"Well, hurry back and brighten the fire, while I rush out and get the fish."

He fled back up the stairs, his slippers flapping. She left her roll of music in the concierge's care and darted out into the street, market-bag in hand. Twenty minutes later the fish were being disposed with a religious care on a bed of chopped parsley, shallots, mushrooms and butter. Biron shoved the baking-pan tenderly into the oven, wiped the sweat from his face, and stopped storming at his wife.

"You were not to blame, after all, Mélanie," he told her magnanimously, and with a long breath, "But it was a close call, by God, a close call."

In the salon Marise was pouring an apéritif for her father, brightly dishing up the news of the day with the sauce of lively comment, and saying nothing about culinary close calls. Her father listened to her, sipping his Dubonnet with an air of intense satisfaction. He took plenty of time for it, allowing each mouthful to deliver all its complicated burden of tang and bitterness and heat before he took another one into his mouth.

"Excellent stuff, Dubonnet," he said appreciatively.

"I'm glad you like it," said Marise. She envied her father his enjoyments. They were, comparatively speaking, so easy to get.

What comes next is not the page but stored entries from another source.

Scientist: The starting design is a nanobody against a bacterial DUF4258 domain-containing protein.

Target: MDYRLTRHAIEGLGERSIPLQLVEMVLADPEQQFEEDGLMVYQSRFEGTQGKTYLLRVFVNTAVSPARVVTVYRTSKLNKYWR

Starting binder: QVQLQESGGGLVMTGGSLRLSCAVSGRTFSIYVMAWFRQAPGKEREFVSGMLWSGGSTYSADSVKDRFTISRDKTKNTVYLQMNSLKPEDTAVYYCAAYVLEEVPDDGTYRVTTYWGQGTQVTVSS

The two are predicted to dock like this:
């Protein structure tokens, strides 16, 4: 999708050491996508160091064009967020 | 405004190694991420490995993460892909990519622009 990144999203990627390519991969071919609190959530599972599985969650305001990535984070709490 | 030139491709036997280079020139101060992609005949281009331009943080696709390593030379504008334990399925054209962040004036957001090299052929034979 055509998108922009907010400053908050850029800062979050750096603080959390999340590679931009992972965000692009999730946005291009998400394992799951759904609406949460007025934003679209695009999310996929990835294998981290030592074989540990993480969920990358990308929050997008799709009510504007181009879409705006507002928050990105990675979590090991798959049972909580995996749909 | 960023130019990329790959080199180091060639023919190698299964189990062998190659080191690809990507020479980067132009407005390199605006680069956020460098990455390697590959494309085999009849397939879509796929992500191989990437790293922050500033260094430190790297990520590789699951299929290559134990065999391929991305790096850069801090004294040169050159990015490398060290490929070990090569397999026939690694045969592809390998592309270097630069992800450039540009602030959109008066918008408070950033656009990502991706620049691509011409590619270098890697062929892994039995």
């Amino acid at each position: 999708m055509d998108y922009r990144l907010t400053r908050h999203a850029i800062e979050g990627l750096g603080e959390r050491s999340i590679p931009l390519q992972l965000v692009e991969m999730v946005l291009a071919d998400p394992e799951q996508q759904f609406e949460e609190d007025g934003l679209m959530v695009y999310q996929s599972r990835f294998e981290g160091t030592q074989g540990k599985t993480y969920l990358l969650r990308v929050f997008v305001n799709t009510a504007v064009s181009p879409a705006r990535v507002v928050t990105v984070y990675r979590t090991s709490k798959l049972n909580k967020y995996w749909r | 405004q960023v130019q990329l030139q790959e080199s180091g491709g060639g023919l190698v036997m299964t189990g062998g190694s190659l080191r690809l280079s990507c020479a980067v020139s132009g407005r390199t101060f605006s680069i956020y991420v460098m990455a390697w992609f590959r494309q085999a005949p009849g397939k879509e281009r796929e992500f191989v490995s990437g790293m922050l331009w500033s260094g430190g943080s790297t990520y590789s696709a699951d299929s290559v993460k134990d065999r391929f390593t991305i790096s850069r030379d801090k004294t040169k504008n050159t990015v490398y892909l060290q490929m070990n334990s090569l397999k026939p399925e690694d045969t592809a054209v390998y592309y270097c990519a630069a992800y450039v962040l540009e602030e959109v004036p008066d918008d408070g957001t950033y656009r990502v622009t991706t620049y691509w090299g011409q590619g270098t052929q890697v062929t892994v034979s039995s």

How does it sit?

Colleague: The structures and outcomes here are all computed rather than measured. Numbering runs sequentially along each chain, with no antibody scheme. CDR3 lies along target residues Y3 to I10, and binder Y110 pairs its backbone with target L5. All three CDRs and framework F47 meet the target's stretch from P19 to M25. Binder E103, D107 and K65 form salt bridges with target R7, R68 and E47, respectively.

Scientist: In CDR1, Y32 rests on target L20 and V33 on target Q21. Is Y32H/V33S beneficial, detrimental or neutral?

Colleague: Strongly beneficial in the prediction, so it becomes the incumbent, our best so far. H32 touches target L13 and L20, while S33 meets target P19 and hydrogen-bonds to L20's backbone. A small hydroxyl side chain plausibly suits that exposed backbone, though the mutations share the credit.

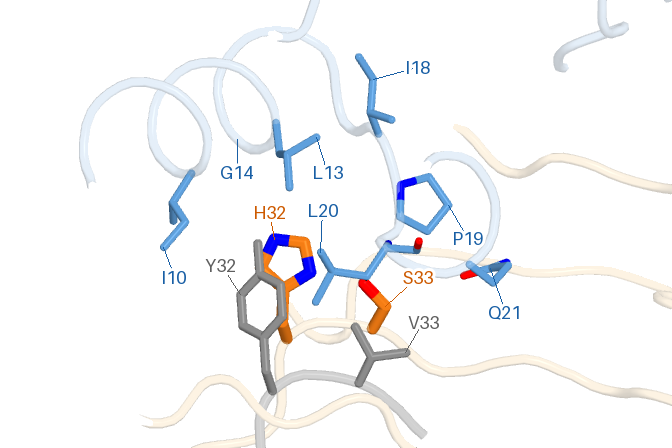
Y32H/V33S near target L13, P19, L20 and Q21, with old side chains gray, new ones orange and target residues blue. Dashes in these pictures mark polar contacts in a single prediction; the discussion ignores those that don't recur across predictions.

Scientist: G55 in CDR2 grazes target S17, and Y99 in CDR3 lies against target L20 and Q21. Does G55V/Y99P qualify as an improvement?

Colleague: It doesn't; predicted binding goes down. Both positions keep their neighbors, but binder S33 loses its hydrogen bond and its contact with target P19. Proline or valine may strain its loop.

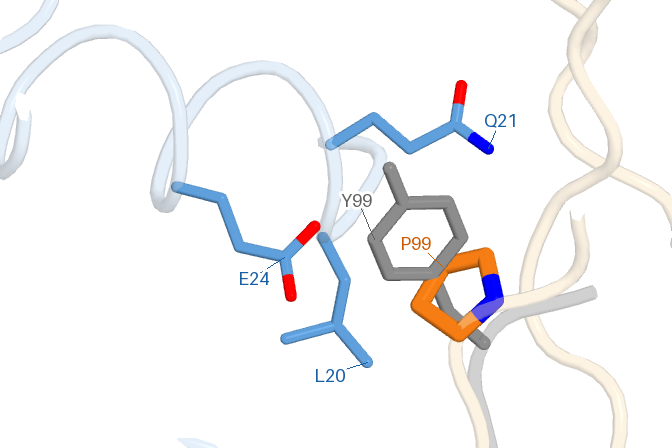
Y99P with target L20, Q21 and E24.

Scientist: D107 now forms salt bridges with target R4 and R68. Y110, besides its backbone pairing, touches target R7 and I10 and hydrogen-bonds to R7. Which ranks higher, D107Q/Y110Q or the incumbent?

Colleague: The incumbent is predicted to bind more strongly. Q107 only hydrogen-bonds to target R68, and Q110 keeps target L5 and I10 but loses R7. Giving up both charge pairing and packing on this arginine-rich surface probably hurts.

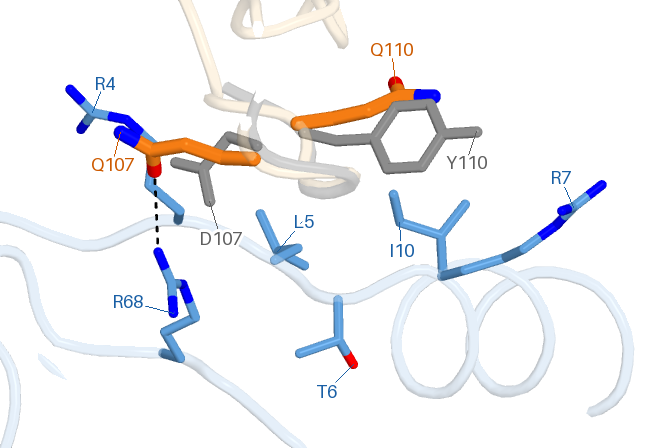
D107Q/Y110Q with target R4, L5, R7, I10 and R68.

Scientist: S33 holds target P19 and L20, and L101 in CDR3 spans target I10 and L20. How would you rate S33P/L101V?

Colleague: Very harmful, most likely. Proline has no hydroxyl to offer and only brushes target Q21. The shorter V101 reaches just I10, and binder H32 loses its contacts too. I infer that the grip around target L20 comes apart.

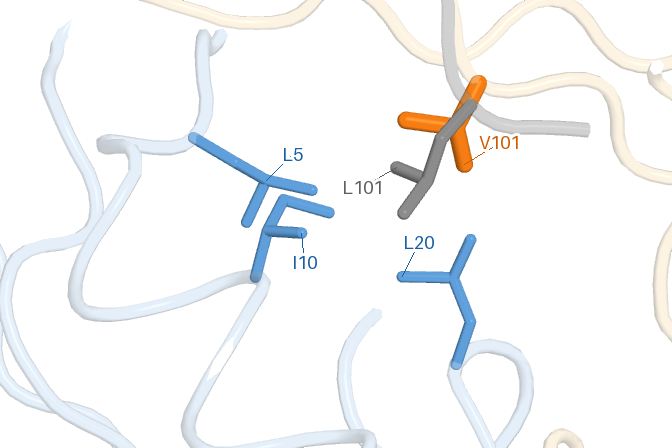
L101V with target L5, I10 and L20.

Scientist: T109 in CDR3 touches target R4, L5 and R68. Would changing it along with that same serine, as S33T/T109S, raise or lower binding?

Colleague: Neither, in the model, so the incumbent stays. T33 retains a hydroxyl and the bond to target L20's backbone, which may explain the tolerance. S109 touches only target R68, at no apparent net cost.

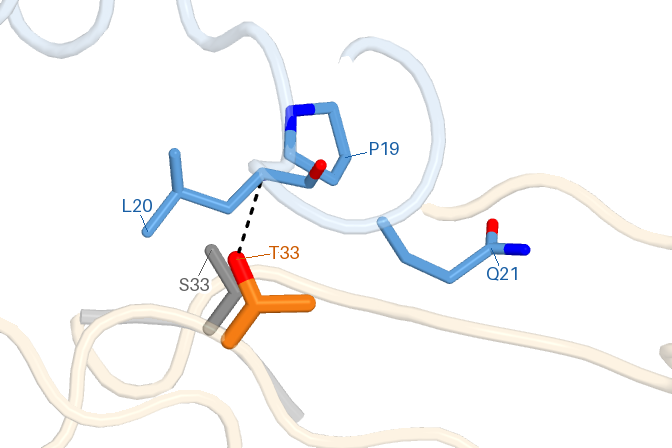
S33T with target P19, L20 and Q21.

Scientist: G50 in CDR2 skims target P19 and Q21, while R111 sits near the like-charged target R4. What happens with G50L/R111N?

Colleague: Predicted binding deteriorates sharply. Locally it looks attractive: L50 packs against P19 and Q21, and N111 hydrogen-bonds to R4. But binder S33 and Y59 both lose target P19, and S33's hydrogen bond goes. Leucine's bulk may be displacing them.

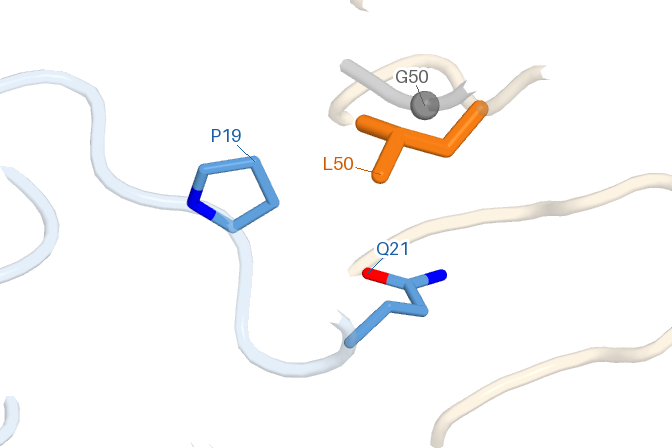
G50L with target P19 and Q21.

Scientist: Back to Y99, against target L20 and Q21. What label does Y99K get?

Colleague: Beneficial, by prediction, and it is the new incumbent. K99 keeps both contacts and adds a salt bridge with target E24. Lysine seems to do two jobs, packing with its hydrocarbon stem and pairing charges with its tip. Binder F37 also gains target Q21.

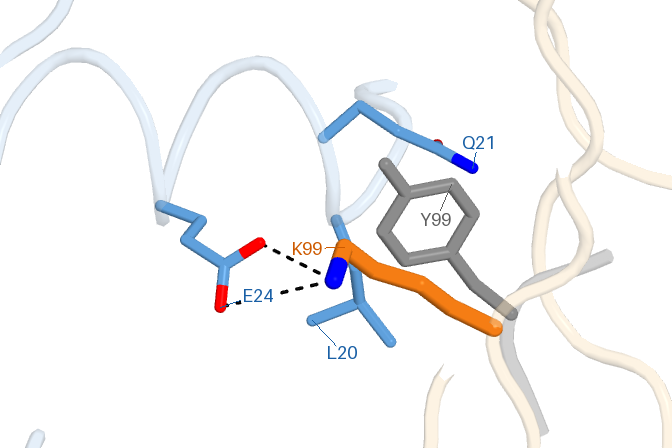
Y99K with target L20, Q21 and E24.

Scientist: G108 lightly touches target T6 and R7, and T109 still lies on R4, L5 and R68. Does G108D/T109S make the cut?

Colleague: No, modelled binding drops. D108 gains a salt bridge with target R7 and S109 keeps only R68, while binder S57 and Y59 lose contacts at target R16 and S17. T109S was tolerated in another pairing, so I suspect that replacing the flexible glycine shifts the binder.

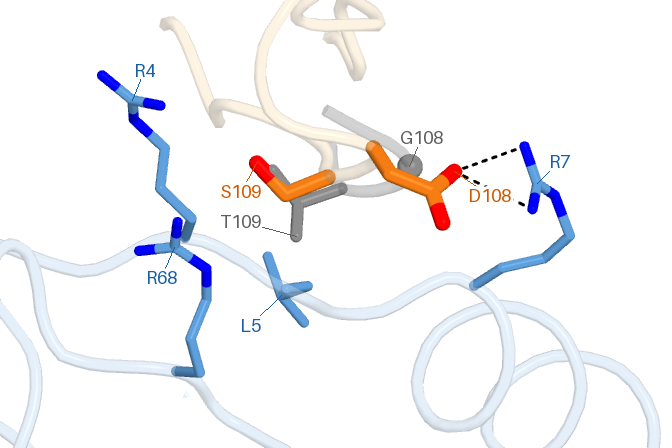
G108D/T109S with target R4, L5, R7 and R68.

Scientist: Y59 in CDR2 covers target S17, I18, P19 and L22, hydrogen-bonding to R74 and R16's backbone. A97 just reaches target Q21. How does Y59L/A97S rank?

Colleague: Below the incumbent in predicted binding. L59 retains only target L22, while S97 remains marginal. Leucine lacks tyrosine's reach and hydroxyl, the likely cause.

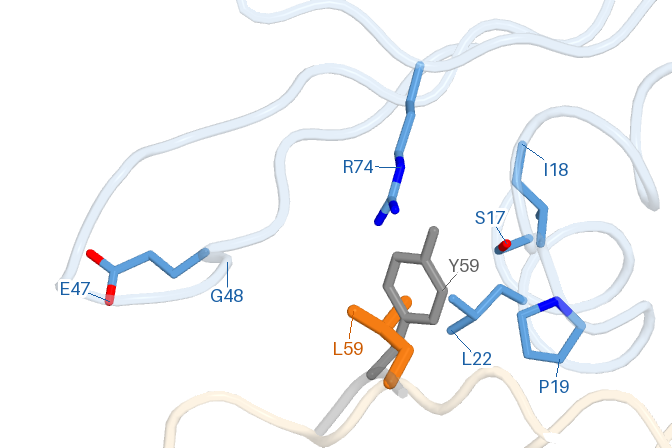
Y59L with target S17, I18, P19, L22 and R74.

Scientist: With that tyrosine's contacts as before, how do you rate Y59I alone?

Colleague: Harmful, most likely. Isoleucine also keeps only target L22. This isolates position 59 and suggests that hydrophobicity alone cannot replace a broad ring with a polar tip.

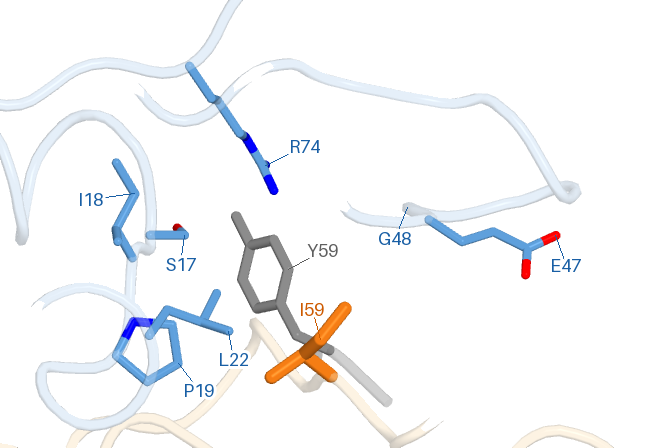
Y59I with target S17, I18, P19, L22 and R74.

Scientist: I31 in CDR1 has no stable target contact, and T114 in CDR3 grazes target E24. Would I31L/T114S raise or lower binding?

Looking at her seemed to remind him of something. He reached into a vest pocket (with some difficulty, for his vests were more and more tightly packed with each year of good living), and took out a little jeweller's box.

"It's your birthday to-day," he remarked, taking another careful sip of his apéritif.

Marise looked at the present, a little wrist-watch, from a very good house.

"Oh, that's awfully good of you, Father," she said, trying it on.